Records from a dataset:
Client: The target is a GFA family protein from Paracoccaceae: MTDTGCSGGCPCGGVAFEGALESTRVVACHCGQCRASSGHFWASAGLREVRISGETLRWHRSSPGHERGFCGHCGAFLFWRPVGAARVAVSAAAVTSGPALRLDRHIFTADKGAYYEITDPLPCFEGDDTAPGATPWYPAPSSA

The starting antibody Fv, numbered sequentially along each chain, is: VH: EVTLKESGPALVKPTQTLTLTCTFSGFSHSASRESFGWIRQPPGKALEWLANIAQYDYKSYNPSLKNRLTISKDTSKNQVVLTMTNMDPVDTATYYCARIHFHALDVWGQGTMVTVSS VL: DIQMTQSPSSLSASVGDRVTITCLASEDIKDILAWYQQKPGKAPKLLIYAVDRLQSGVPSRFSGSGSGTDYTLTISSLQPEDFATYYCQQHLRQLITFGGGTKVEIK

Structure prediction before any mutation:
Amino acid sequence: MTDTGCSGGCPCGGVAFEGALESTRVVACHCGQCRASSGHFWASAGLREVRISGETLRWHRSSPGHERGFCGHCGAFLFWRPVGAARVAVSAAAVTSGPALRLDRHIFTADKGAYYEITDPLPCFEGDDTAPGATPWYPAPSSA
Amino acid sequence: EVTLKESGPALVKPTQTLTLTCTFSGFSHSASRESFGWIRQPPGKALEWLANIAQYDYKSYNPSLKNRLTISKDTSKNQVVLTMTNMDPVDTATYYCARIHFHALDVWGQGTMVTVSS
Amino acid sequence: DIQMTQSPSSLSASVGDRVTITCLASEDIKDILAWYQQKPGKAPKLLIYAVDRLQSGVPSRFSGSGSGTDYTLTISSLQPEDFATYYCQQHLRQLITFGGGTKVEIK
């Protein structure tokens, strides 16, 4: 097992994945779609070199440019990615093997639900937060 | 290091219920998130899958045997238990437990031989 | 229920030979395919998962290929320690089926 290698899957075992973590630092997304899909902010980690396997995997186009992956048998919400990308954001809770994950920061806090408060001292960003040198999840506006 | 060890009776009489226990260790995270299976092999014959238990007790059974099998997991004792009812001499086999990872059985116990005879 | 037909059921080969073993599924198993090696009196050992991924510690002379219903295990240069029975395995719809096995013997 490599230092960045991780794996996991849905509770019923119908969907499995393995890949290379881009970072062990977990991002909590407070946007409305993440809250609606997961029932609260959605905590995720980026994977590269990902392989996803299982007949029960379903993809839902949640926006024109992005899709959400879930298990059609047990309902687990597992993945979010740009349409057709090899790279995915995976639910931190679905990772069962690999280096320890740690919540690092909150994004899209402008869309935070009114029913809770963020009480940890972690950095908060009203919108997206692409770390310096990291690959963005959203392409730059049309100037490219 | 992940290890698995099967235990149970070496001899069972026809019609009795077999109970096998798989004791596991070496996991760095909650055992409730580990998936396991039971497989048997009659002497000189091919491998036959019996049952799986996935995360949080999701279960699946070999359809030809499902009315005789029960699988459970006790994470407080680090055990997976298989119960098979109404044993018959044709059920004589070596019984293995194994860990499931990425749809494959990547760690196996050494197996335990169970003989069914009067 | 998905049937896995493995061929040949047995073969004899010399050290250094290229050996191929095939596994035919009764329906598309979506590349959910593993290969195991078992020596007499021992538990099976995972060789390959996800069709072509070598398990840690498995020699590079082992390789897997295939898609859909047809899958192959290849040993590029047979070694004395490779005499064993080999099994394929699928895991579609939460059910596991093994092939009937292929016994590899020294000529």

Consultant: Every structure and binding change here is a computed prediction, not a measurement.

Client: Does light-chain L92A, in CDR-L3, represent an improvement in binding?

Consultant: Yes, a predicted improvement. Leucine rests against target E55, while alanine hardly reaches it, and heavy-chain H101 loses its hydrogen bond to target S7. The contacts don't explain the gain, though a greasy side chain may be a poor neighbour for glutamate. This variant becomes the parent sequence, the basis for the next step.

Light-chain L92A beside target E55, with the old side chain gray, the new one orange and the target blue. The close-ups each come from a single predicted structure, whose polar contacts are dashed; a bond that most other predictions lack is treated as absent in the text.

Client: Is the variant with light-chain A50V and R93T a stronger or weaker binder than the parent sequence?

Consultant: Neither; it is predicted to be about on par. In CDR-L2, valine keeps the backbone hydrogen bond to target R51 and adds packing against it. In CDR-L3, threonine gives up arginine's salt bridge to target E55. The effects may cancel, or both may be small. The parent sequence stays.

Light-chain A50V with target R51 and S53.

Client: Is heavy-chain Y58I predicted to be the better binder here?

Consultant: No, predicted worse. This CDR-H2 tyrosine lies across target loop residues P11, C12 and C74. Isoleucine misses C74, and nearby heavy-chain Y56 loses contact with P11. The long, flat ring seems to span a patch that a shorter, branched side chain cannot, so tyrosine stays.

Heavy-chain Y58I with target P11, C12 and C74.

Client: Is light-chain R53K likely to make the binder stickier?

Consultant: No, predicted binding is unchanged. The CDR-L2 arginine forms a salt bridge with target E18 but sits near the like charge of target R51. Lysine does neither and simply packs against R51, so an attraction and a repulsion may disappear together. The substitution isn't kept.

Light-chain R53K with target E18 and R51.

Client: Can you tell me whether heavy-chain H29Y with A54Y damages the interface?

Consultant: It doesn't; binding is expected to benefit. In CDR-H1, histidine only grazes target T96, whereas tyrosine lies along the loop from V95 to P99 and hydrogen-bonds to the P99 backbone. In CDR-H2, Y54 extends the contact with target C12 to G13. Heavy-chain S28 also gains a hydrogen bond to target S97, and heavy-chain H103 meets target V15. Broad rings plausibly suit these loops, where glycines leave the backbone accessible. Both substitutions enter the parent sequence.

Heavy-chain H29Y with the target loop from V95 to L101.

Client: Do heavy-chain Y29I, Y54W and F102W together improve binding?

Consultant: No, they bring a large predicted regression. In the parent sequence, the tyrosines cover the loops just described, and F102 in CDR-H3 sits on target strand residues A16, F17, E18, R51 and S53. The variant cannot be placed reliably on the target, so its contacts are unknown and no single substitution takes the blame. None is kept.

WHAT YOU SHOULD DO: Copy whichever lines of the records above contain the word "MTDTGCSGGCPCGGVAFEGALESTRVVACHCGQCRASSGHFWASAGLREVRISGETLRWHRSSPGHERGFCGHCGAFLFWRPVGAARVAVSAAAVTSGPALRLDRHIFTADKGAYYEITDPLPCFEGDDTAPGATPWYPAPSSA".

RESULT OF THIS EXERCISE:
Client: The target is a GFA family protein from Paracoccaceae: MTDTGCSGGCPCGGVAFEGALESTRVVACHCGQCRASSGHFWASAGLREVRISGETLRWHRSSPGHERGFCGHCGAFLFWRPVGAARVAVSAAAVTSGPALRLDRHIFTADKGAYYEITDPLPCFEGDDTAPGATPWYPAPSSA
Amino acid sequence: MTDTGCSGGCPCGGVAFEGALESTRVVACHCGQCRASSGHFWASAGLREVRISGETLRWHRSSPGHERGFCGHCGAFLFWRPVGAARVAVSAAAVTSGPALRLDRHIFTADKGAYYEITDPLPCFEGDDTAPGATPWYPAPSSA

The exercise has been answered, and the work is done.